An earth without a real ocean just seems uhhh. Clouds are also important. I can create planet-wide clouds on my desktop without any problems. That looks very good. But for my tablet clouds are a very heavy stuff. I use raytracing for the atmosphere and the clouds. I have a simple cloud example on github if you’re interested.
Then I’ll have to finally continue with my homepage. I could make the thousands of maps available for download on my homepage.
But first I want to make progress on the ocean. Thanks to r156, I’m now in a development frenzy
Do you guys use Discord? I am building my own LOD terrain renderer at https://nickvanurk.com/cdlod/ and would love to connect with people who also are into this sort of thing. Mine is Jycerian#9355.
I once had a discord account. I would have to reactivate it. You also did a CDLOD. I plan to start a project on github where I will then upload the ocean. Since I do everything with WebGPU, I can only now continue effectively with r157. I recently downloaded r157 and integrated it into my project and also integrated the new StorageTexture class. I think it’s great. WebGL2 is simply not well suited for the ocean with its moving surface. I don’t yet know how I do this with my planets, as the project folder is already 10 GB in size due to the many elevation maps. I will have to do this via my own homepage.
I don’t like unfinished things per se, but I could upload my ocean project to Github as soon as I’ve simply implemented the IFFT mechanism in WebGPU. It won’t look like an ocean at the beginning, but it will contain the most important elements fully functional, such as my multithreading CDLOD.
Thanks @sunag, with r158 there has been great progress in the development of my webgpu ocean. Phil has also once again inspired me to make a significant improvement. Unfortunately I can’t load this onto my site because for efficiency reasons I use several sharedArrayBuffers for which I need crossOriginIsolation. What is easy on a local server is unfortunately not possible on a standard server that you host. Therefore just pictures. The wave behavior is very real, I can stare at the screen for minutes and not get bored. And at the moment it’s just a monochrome, opaque, non-reflective surface without ray tracing, without foam. Just displacement and normal texture. This highly efficient ocean surface is only possible with the three.js webGPURenderer. Dozens of compute shaders are executed at every interval and it runs on my laptop with a simple onboard graphics chip.

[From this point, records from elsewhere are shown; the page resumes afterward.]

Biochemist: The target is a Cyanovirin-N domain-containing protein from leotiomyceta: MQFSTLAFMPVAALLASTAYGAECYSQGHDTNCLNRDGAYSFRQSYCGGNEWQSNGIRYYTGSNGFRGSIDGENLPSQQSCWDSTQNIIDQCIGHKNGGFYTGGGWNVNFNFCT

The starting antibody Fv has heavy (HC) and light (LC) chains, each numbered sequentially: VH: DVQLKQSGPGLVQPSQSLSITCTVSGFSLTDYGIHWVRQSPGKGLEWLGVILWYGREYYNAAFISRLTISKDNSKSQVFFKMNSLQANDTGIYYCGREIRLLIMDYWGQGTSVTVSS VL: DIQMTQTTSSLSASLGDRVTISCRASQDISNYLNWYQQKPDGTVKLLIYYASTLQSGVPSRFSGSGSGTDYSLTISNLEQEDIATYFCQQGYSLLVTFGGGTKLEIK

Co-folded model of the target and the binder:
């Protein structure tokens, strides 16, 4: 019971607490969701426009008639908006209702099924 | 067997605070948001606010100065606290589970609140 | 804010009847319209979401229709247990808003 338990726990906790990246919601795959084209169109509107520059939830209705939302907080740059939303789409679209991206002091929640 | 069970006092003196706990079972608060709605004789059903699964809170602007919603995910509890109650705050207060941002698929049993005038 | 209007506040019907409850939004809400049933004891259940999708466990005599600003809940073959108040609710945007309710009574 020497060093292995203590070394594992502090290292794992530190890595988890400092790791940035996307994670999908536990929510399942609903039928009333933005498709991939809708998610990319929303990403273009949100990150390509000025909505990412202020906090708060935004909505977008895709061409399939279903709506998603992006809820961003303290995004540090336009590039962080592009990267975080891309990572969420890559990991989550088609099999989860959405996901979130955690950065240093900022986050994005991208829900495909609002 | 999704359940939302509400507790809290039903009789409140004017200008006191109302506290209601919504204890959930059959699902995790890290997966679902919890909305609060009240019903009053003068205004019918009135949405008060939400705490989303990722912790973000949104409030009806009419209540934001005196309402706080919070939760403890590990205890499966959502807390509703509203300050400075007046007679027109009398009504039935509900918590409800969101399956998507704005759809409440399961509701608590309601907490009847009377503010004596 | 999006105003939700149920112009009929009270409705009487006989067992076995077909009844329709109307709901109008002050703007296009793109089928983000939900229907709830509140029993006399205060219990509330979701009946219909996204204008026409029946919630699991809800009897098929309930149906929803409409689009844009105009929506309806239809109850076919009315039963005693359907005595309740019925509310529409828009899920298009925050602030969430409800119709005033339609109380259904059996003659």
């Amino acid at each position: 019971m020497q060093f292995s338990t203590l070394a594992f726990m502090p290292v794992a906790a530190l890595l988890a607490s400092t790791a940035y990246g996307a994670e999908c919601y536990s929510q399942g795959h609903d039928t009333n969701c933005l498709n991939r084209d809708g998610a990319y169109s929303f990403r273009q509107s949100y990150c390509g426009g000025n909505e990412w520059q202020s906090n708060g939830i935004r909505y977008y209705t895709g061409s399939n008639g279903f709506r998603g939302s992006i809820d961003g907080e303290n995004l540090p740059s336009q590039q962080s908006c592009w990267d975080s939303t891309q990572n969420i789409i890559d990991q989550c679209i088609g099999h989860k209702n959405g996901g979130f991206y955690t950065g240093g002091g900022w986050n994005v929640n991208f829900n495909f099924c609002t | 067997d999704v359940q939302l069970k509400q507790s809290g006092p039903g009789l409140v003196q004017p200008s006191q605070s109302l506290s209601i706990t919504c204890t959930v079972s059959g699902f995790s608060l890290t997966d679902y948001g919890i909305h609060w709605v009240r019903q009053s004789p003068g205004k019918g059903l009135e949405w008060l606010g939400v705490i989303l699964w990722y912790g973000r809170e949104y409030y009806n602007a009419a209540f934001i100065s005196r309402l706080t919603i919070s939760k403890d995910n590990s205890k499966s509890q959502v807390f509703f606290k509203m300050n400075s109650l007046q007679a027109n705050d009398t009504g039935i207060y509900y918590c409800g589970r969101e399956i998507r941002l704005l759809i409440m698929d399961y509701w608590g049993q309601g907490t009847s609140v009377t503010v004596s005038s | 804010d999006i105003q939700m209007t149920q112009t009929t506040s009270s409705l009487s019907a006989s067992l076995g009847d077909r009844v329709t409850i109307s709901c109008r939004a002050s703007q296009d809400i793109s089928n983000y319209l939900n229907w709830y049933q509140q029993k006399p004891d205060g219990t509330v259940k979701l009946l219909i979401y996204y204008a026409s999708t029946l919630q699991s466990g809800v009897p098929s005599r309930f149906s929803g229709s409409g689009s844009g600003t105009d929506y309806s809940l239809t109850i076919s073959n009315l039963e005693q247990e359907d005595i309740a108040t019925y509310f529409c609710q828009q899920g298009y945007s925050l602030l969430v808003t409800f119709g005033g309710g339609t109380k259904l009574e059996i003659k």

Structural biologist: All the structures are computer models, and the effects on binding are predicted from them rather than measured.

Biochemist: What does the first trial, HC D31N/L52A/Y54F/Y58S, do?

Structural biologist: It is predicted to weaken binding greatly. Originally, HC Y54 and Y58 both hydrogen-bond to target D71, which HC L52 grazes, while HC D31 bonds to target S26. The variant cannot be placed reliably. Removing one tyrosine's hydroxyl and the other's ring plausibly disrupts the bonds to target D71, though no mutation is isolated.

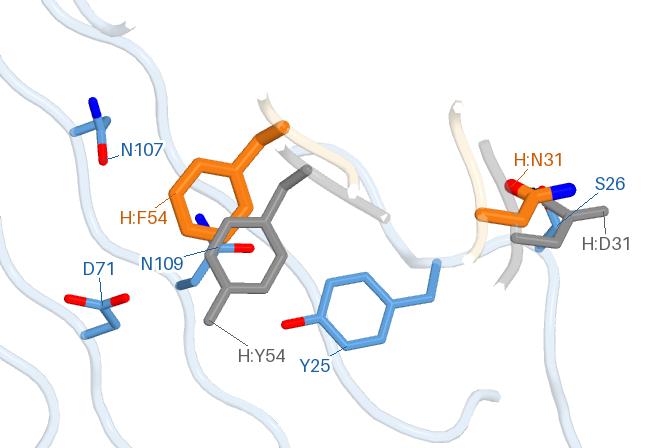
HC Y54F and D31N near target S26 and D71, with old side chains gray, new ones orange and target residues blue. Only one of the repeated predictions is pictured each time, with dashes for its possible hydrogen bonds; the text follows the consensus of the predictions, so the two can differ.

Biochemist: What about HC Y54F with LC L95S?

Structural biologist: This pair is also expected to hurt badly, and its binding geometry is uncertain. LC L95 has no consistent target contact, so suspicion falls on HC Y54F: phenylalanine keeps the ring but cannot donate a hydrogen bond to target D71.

Now with a better surface:
If you look closely you will notice gaps in the surface. This is because I had to deactivate lod morphing because otherwise there would be ugly texture errors. The reason is because I access the position attribute in the colorNode. But I need my morphed “vPositions” from the positionNode in the colorNode. But I don’t yet know how to pass that in the node system.
Normally this works in wgsl with structs. Alternatively, I could use stitching instead of lod morphing, but morphing is more elegant because it is stepless.